### ASSIGNMENT
With both ends included, repeat exactly the lines of the entries below from the one containing "N to W at 17 and A" down to the one containing "User: After M", and no others.

-------- DATA RECORDS

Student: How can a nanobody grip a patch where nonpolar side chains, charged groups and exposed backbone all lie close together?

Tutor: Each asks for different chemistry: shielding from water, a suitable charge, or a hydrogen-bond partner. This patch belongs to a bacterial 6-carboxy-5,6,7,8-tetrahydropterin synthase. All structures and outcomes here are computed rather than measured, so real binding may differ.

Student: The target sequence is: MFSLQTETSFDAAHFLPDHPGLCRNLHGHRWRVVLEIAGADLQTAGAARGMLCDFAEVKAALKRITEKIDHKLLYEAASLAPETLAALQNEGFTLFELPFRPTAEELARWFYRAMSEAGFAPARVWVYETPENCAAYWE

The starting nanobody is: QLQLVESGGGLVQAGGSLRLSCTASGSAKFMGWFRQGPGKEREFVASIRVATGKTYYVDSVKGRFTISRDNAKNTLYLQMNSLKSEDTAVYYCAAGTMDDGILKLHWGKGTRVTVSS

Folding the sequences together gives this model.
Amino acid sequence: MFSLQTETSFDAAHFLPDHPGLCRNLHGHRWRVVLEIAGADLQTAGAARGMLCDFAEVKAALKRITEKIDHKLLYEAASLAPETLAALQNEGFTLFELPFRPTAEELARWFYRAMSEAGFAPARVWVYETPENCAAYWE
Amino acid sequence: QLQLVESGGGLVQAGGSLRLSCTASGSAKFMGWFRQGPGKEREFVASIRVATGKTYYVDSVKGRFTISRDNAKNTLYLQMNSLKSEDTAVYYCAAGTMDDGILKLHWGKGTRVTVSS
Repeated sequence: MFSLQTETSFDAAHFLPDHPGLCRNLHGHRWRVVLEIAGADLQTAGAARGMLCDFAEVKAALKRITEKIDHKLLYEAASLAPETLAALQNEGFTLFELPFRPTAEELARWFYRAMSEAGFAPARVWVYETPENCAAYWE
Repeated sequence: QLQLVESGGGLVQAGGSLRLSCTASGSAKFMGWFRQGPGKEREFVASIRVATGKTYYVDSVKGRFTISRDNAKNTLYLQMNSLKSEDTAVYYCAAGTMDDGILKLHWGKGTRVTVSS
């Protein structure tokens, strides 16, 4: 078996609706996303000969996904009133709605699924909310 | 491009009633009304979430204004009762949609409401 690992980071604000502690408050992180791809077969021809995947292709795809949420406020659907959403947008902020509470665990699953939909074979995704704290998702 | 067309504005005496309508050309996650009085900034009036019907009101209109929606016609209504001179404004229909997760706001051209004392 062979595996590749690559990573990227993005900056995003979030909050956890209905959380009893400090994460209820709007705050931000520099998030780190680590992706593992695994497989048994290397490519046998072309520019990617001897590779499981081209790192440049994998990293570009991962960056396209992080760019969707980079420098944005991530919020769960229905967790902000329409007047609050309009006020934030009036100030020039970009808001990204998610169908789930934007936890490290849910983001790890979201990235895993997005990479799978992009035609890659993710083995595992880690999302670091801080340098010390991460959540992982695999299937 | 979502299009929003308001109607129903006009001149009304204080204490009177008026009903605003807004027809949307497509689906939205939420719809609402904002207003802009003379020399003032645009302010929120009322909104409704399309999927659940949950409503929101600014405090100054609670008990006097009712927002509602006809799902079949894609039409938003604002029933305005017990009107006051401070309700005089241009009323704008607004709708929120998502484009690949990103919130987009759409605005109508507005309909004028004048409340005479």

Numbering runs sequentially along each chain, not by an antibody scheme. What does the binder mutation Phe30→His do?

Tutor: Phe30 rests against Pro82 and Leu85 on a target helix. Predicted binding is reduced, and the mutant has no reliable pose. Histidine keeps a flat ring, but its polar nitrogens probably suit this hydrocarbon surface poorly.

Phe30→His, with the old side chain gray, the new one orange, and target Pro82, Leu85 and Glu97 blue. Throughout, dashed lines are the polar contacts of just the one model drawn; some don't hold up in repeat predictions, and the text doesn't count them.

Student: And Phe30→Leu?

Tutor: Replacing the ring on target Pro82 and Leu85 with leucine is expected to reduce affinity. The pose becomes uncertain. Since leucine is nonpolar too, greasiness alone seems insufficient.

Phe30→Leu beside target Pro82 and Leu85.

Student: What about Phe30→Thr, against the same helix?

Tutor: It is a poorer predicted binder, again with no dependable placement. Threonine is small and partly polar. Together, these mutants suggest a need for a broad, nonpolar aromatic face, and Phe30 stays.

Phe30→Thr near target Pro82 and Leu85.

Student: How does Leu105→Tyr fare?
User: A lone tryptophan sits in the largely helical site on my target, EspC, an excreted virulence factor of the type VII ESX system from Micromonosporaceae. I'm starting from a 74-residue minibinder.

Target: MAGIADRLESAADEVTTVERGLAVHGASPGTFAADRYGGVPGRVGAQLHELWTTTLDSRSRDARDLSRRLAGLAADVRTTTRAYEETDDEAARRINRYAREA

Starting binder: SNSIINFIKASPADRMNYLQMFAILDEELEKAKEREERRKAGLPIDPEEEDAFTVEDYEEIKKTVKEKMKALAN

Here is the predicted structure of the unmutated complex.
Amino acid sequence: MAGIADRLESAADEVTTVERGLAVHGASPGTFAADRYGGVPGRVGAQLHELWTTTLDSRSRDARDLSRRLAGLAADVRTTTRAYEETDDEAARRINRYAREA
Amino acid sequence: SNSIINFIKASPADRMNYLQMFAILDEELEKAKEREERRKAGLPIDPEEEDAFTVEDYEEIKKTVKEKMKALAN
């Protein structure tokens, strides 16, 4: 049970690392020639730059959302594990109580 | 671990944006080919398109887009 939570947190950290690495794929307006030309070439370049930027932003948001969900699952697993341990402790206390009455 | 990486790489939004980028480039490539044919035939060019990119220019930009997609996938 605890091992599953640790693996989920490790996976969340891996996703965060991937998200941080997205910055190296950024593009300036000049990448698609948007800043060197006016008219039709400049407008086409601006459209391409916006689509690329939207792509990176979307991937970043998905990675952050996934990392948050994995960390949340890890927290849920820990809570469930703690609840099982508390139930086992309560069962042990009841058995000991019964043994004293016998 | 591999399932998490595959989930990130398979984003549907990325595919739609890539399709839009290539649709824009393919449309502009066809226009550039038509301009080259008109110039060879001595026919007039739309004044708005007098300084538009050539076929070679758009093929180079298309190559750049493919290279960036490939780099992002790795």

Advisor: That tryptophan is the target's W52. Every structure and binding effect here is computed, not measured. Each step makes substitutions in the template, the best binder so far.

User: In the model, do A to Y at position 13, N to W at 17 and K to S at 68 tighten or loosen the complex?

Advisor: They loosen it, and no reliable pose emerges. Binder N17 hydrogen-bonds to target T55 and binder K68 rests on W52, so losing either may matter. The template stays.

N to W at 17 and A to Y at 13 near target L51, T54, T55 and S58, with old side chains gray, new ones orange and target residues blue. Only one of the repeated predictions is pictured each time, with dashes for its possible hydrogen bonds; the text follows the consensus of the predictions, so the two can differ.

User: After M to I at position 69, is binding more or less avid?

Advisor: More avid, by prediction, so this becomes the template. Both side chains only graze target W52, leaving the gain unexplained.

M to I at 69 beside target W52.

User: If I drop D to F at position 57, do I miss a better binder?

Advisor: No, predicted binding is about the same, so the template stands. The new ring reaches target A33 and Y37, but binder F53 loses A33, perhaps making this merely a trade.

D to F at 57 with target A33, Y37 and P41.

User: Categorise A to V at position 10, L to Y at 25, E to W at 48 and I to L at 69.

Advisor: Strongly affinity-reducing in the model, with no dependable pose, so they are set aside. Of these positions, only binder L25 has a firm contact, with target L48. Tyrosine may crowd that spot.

----------------

### RESULT OF THE TASK
N to W at 17 and A to Y at 13 near target L51, T54, T55 and S58, with old side chains gray, new ones orange and target residues blue. Only one of the repeated predictions is pictured each time, with dashes for its possible hydrogen bonds; the text follows the consensus of the predictions, so the two can differ.

User: After M to I at position 69, is binding more or less avid?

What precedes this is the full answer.